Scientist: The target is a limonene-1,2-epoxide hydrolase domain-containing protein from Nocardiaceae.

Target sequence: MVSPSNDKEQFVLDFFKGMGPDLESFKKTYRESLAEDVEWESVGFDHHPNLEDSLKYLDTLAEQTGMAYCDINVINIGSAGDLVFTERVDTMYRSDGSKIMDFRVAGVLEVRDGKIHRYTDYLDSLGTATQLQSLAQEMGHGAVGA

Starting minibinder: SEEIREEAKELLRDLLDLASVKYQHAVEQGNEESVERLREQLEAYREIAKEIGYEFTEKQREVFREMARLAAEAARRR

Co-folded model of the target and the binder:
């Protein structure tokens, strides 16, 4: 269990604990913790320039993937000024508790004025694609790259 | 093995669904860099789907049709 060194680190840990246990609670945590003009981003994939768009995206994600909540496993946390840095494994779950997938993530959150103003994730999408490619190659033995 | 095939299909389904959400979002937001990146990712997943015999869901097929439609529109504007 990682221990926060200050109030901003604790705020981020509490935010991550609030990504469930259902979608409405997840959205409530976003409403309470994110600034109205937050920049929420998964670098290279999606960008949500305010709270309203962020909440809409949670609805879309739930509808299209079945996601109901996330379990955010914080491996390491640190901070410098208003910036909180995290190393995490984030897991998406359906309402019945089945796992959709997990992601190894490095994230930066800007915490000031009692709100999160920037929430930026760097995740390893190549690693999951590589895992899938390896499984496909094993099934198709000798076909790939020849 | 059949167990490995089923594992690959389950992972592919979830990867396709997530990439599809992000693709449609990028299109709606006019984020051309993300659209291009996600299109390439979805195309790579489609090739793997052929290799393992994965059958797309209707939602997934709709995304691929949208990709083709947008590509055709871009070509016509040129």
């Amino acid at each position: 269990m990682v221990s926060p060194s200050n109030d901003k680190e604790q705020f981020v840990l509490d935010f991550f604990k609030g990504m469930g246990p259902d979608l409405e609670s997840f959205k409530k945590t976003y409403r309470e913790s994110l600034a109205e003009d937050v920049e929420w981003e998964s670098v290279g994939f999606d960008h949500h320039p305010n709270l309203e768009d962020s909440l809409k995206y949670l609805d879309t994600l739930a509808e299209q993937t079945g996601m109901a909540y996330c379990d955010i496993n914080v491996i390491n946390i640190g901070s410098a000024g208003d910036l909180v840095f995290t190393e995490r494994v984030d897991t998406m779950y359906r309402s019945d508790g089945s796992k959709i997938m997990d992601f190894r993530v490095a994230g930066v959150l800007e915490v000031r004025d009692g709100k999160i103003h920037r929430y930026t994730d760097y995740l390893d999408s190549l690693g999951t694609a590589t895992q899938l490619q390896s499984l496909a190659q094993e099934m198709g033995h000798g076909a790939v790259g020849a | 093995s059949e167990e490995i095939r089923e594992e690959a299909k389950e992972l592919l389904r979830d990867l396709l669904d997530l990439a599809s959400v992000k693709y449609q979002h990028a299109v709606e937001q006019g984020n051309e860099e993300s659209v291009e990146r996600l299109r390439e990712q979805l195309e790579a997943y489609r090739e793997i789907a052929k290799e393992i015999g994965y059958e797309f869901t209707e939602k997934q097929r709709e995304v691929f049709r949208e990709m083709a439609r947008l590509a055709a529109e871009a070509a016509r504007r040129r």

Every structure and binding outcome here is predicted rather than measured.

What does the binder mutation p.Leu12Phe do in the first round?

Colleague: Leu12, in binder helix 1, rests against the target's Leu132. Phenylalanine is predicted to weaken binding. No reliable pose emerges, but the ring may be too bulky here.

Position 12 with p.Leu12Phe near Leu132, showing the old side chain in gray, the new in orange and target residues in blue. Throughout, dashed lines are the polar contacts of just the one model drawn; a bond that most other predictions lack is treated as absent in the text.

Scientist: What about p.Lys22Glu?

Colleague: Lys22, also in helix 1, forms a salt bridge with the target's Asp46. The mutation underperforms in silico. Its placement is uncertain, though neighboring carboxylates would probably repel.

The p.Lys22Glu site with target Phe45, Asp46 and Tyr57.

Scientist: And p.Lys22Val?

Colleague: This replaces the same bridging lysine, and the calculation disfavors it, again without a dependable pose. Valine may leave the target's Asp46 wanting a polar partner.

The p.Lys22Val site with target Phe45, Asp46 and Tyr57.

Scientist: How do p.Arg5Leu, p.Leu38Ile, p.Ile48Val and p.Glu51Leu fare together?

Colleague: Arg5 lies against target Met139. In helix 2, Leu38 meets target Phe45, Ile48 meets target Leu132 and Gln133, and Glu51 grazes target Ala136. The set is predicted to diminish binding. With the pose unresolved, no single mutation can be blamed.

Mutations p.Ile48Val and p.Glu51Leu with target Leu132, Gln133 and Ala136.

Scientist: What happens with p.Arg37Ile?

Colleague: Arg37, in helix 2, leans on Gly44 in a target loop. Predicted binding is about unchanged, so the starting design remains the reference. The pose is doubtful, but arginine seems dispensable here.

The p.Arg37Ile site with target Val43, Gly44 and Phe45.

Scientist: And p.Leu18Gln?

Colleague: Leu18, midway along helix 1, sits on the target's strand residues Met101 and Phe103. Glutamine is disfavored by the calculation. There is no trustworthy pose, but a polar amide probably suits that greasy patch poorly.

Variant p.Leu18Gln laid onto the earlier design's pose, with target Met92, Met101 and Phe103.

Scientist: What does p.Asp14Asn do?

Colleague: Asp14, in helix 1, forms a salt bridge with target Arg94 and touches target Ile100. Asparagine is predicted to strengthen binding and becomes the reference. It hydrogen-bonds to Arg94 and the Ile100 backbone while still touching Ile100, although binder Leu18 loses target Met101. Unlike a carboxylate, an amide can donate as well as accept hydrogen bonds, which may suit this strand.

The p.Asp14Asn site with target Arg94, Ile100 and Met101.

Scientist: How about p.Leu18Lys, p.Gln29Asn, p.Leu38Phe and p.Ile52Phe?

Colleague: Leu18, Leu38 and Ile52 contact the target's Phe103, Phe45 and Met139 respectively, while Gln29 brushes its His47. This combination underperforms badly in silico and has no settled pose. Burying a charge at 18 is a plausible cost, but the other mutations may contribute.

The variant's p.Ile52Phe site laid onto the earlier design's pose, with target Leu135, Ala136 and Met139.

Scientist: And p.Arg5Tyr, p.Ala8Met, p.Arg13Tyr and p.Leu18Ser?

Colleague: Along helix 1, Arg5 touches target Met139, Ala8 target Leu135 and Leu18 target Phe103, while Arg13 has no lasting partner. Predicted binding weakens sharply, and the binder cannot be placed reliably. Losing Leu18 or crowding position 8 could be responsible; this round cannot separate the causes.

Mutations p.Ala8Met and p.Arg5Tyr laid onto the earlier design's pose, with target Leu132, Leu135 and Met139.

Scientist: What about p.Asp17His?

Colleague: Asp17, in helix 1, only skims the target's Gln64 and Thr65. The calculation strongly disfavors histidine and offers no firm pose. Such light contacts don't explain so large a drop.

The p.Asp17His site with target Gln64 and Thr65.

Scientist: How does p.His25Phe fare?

==

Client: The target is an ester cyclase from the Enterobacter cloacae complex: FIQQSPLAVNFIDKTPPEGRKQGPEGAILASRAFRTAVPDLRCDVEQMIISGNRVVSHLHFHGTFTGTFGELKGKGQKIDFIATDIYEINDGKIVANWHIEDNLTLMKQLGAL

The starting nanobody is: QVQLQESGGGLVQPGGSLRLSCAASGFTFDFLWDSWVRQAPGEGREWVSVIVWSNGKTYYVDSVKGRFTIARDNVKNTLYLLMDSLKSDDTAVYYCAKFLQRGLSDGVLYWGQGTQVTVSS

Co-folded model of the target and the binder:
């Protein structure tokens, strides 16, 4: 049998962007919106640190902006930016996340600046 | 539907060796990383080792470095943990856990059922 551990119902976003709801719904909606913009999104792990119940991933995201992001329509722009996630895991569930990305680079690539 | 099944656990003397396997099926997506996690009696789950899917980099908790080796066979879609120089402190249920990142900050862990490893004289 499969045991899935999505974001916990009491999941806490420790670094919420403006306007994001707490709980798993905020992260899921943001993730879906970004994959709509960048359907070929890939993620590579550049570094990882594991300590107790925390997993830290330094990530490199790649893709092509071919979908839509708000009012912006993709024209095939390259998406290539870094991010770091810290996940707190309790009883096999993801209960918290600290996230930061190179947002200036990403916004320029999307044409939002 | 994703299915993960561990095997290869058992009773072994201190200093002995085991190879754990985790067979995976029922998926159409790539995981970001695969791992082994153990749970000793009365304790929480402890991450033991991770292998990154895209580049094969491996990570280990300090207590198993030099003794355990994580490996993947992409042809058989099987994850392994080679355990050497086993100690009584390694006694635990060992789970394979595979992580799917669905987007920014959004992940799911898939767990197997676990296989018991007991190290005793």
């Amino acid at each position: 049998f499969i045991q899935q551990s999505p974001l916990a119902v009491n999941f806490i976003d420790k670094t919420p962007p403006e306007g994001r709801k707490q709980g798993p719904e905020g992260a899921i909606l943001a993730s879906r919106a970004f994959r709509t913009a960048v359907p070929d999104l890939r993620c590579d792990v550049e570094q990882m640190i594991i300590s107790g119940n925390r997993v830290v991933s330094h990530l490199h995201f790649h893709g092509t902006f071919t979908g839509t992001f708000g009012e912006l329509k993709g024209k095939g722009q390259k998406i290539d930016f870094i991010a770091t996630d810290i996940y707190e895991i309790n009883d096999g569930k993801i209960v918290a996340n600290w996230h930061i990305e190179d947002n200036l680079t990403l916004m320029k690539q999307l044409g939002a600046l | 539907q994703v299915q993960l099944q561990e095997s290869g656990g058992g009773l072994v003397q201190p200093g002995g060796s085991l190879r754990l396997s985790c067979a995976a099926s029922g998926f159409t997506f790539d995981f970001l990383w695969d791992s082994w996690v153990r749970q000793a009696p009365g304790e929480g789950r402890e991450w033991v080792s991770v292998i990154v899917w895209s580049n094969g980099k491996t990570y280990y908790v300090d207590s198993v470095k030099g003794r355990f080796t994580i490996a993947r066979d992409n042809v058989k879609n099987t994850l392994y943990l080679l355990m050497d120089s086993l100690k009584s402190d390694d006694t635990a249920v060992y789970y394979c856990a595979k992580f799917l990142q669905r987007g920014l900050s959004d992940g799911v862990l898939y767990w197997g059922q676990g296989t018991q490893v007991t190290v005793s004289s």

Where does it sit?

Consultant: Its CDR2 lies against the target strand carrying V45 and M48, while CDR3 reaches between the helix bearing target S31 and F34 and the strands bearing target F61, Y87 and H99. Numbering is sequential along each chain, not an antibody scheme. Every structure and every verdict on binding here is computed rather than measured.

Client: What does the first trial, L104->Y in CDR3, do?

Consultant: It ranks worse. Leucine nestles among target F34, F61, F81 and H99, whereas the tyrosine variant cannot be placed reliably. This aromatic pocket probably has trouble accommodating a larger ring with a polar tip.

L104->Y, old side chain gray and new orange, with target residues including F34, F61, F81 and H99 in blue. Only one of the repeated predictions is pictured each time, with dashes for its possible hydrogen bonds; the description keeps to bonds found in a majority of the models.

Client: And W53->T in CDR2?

■ DIRECTIONS FOR THIS TASK
Within the material above, copy exactly the lines from the line that holds "Consultant: It ranks" up to and including the line that holds "Client: And W53->T in CDR2?".

■ OUTPUT FOR THIS EXERCISE
Consultant: It ranks worse. Leucine nestles among target F34, F61, F81 and H99, whereas the tyrosine variant cannot be placed reliably. This aromatic pocket probably has trouble accommodating a larger ring with a polar tip.

L104->Y, old side chain gray and new orange, with target residues including F34, F61, F81 and H99 in blue. Only one of the repeated predictions is pictured each time, with dashes for its possible hydrogen bonds; the description keeps to bonds found in a majority of the models.

Client: And W53->T in CDR2?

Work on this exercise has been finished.